Avukatlık işinde teknoloji kullanılmaya başlamasının bu dönüşümdeki etkenlerden biri olduğunu ifade eden Akbaş, şunları söyledi, “Bu yapılacak işi standart hale getiriyor. Bir işin yapılmasının standart hale gelmesi işçileşmeyi arttırır. Ceza yargılamasını bir tarafa bırakacak olursak mesela bir icra dosyaları tek tiptir. Staja ilk başladığımda sabah icra dairesine girip akşama kadar sadece icra dosyasında takip talebi açan insanlar vardı. Yalnızca takip talebi açıyor. Bir tanesi yalnızca hacze çıkıyor. Bir tanesi yalnızca malların satışını yapıyor. Tek tip ve herkesin yapabildiği bir iş. Seni de çalıştırabilirim, başka avukatı da.
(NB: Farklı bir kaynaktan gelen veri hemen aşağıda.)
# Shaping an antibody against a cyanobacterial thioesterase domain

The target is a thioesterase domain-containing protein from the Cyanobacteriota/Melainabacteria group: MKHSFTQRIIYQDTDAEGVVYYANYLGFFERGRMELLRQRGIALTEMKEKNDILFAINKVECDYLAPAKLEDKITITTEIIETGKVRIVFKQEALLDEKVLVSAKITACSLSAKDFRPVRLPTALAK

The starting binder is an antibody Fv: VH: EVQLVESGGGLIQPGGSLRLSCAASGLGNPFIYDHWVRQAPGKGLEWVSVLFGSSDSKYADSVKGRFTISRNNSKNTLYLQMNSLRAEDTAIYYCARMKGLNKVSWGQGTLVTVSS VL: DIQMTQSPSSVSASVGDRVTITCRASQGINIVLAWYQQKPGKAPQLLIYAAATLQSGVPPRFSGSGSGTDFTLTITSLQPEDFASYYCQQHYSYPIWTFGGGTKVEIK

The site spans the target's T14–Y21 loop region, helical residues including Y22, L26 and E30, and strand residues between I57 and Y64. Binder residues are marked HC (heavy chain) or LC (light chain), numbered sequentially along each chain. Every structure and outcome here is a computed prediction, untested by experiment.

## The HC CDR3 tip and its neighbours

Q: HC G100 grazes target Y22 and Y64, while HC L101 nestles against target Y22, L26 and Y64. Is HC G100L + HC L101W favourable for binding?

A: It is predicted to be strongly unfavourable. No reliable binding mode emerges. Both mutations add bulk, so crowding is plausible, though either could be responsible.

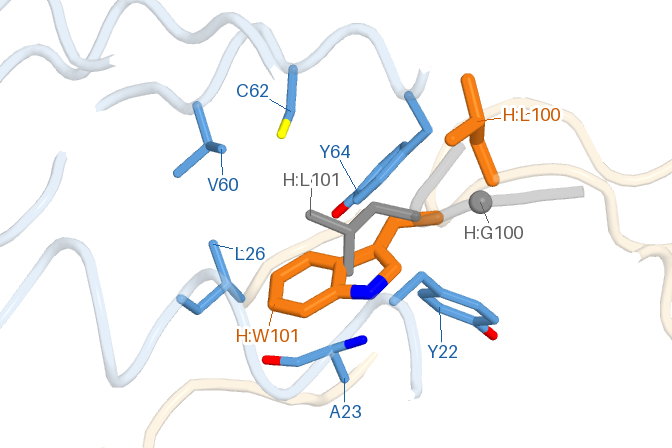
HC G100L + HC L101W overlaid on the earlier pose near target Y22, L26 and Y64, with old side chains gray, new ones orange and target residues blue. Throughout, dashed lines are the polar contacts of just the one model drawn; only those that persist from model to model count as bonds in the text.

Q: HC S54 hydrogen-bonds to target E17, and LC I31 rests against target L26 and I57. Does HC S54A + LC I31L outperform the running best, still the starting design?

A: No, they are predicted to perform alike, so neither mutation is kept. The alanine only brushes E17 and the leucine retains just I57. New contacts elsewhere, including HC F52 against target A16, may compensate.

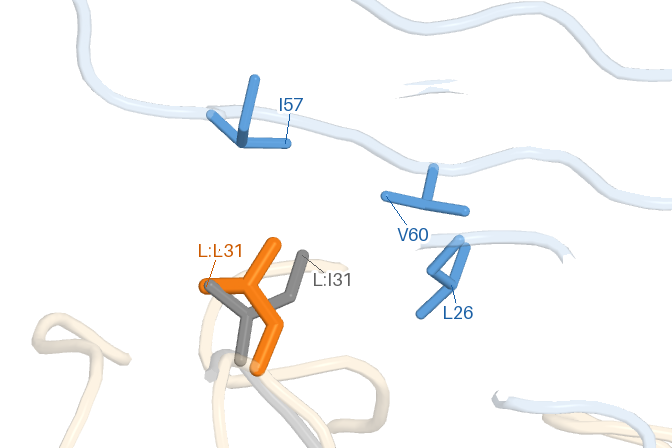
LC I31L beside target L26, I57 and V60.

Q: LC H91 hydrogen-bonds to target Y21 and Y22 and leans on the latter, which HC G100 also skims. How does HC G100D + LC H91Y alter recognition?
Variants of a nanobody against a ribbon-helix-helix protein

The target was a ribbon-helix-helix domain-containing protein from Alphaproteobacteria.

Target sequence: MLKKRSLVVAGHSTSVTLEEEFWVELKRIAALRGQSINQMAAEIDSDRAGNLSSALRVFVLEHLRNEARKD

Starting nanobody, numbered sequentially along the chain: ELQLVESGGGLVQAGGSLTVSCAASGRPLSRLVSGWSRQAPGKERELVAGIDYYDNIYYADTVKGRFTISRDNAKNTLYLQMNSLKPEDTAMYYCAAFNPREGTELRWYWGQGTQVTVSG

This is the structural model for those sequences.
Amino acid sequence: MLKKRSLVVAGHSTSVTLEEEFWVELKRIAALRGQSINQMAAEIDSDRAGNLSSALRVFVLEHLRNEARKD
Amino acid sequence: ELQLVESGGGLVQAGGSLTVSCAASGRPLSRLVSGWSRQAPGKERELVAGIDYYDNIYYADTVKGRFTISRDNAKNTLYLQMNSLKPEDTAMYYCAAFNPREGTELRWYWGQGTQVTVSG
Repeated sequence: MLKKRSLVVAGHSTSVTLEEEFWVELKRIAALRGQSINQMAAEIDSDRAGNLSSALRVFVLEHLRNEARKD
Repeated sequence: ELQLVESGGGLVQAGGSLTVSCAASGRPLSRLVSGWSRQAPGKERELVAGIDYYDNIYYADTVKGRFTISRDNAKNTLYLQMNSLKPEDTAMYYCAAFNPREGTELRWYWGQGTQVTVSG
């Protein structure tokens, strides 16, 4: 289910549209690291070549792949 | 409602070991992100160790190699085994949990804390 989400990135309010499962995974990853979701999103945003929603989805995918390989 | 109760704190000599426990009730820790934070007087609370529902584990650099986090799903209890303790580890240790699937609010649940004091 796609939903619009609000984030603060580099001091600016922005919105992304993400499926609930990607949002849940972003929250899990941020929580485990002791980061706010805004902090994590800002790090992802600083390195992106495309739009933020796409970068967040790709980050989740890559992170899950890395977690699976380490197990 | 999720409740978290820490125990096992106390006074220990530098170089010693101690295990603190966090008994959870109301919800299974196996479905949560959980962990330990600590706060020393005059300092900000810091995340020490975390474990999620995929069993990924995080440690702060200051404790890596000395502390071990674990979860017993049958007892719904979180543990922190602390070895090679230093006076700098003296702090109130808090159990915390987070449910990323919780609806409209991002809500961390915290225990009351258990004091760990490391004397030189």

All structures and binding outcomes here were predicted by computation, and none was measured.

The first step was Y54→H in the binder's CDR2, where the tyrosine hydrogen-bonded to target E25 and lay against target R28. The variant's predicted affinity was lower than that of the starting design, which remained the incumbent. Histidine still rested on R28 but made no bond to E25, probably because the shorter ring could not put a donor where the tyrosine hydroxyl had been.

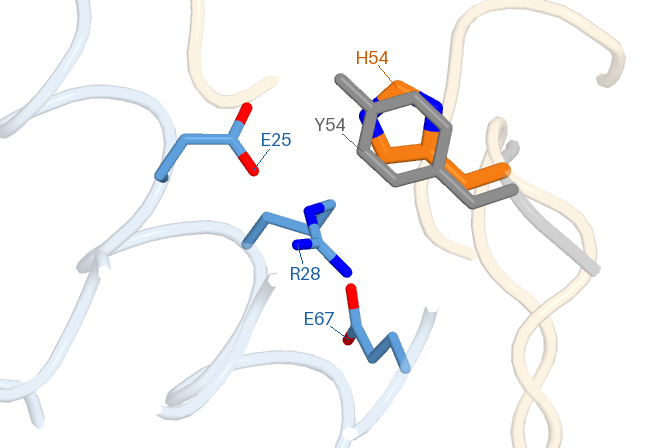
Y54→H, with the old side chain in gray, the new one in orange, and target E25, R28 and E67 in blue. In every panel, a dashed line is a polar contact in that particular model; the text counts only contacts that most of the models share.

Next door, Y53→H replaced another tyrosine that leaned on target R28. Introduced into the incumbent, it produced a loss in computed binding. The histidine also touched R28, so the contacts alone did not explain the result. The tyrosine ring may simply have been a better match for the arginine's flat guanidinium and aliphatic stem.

Ve fabrikada olduğu gibi işi parçalayabiliyorum.”

HUKUK ALANI GENİŞLİYOR, KARLI HALE GELİYOR AMA SERMAYE İÇİN

Türkiye’de hukuk fakültesi sayısının hızla artması ile birlikte emek arzının da arttığını dile getiren Akbaş, “Bir başka unsur talep artışı. Bu alandaki bilgiye ihtiyaç devasa bir avukatlık sektörü yaratıyor. ABD’de bu 1970’de 30 milyar iken 10 yıla 60 milyar dolara çıkmış. 20’inci yılın sonunda ABD’den avukatlık sektörü çelik ve tekstil sanayinden daha büyük. 1977 ile 2001 yılları arasında hukuk sektörü yüzde 500 oranında artmış. Türkiye’de de bu potansiyel var” dedi. Bu kar potansiyelinin sermayenin ilgisini buraya yönelteceğine dikkat çeken Akbaş, avukatlık mesleği ile ilgili reklam yasağı, şubeleşme ve avukatlık şirketini kurmak için avukat olmak zorunda olma zorunluluğu gibi yasal engellerden bahsetti. İlk ikisinin bir şekilde aşıldığını anlatan Akbaş, avukatlık şirketi açmak için avukat olma zorunluluğu ortadan kaldırılması durumunda avukatlık mesleği ile ilgisi büyük şirketlerin karlı gördüğü bu işe girip, küçük gibi görünen işlere de talip olarak avukatları işçileştirebileceğini potansiyeline dikkat çekti.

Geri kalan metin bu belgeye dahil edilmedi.